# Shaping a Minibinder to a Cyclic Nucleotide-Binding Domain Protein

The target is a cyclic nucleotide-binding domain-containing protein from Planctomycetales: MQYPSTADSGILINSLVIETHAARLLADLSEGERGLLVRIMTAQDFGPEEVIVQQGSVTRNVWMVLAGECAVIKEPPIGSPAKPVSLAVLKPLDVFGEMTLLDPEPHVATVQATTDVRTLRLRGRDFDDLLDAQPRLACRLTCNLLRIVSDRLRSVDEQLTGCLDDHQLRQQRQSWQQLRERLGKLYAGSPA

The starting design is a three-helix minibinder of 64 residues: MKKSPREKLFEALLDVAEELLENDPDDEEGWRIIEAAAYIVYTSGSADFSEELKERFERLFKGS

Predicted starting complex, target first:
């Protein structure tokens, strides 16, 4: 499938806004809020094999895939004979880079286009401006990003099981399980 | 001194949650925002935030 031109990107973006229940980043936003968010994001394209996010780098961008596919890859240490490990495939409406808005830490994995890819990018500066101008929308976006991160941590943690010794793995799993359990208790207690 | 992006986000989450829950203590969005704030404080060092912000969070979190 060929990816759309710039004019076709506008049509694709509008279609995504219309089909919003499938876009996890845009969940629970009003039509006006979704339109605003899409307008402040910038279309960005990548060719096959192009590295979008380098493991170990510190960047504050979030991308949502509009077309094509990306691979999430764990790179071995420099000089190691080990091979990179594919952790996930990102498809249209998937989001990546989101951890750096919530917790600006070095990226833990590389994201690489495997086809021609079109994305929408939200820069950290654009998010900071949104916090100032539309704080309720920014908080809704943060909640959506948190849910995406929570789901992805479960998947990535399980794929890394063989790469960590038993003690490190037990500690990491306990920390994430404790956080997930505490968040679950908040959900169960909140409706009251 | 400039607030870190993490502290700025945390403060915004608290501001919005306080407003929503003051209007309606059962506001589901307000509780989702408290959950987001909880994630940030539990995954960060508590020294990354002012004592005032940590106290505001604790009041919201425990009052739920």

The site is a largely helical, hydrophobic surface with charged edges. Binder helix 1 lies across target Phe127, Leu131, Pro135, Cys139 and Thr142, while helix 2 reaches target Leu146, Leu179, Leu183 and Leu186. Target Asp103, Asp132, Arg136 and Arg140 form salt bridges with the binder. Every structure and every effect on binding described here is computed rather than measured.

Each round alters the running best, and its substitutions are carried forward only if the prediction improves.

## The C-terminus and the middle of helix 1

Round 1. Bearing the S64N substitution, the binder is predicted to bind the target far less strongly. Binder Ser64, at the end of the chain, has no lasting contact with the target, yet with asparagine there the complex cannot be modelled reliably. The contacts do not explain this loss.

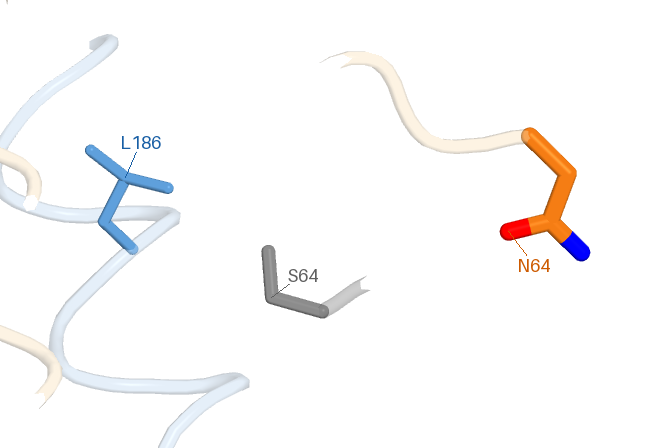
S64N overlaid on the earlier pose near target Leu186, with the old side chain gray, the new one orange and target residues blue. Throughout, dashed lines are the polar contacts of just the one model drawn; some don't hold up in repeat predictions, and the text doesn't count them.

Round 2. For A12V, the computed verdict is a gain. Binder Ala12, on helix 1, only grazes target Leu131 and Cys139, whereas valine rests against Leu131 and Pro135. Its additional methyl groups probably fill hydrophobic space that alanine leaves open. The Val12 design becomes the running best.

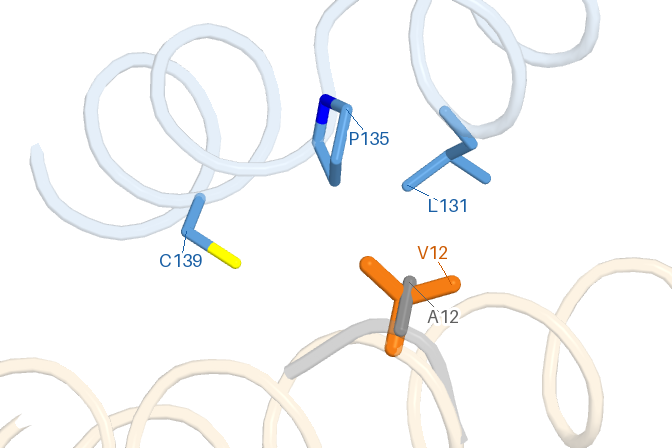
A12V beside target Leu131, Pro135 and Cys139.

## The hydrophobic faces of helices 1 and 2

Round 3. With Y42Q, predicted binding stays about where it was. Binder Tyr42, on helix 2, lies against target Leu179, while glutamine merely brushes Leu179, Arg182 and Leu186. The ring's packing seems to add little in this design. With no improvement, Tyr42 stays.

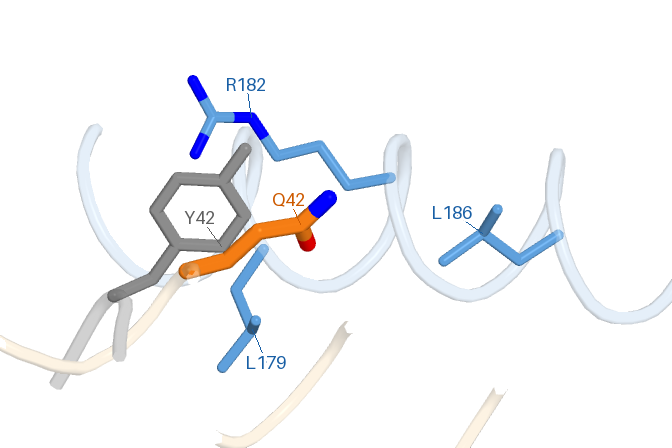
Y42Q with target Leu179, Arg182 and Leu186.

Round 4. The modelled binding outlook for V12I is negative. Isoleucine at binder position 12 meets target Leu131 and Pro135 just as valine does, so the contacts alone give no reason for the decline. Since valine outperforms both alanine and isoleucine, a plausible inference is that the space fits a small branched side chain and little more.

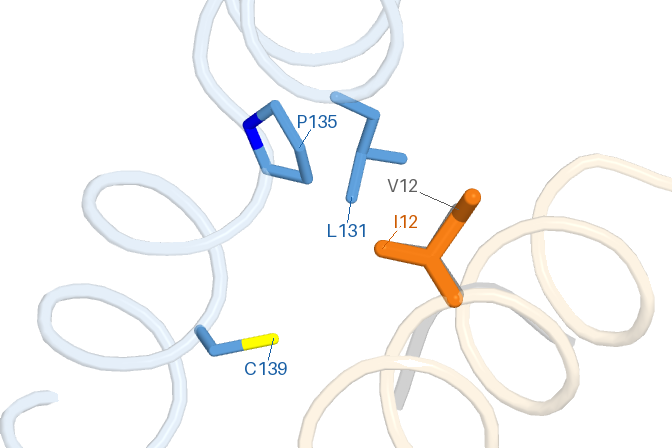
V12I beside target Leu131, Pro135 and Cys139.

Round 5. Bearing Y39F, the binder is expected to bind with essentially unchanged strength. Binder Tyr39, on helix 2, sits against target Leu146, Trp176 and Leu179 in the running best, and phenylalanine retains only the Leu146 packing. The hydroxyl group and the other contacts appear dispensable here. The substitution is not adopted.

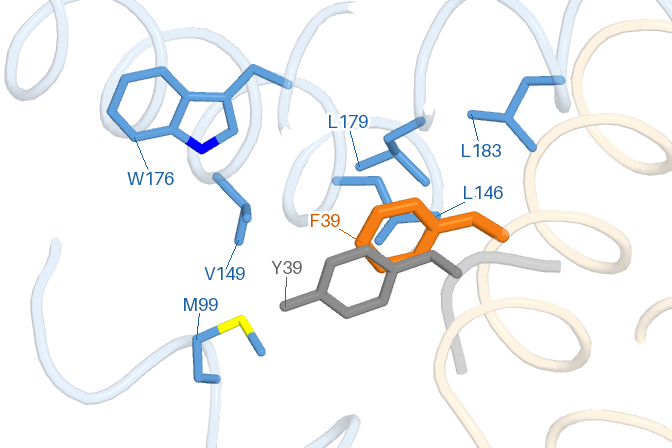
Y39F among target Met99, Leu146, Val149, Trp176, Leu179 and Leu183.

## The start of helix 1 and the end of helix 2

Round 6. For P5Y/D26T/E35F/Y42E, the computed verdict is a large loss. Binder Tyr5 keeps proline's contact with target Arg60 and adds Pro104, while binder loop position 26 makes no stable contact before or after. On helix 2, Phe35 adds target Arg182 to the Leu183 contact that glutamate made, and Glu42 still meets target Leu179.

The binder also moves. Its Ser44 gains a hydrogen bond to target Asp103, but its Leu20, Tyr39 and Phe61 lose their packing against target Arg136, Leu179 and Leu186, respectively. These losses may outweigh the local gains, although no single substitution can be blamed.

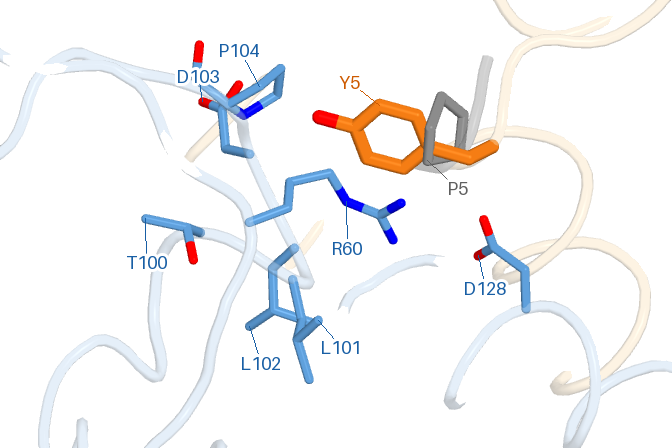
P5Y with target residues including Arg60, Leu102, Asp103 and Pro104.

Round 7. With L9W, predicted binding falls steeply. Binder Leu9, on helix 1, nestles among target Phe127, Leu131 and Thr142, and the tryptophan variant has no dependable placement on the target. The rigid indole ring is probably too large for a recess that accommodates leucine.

# # #

*TASK OBJECTIVE*: Whenever a line in the material contains the word "probably", copy that line.

*OUTPUT OF THE EXERCISE*:
Round 2. For A12V, the computed verdict is a gain. Binder Ala12, on helix 1, only grazes target Leu131 and Cys139, whereas valine rests against Leu131 and Pro135. Its additional methyl groups probably fill hydrophobic space that alanine leaves open. The Val12 design becomes the running best.
Round 7. With L9W, predicted binding falls steeply. Binder Leu9, on helix 1, nestles among target Phe127, Leu131 and Thr142, and the tryptophan variant has no dependable placement on the target. The rigid indole ring is probably too large for a recess that accommodates leucine.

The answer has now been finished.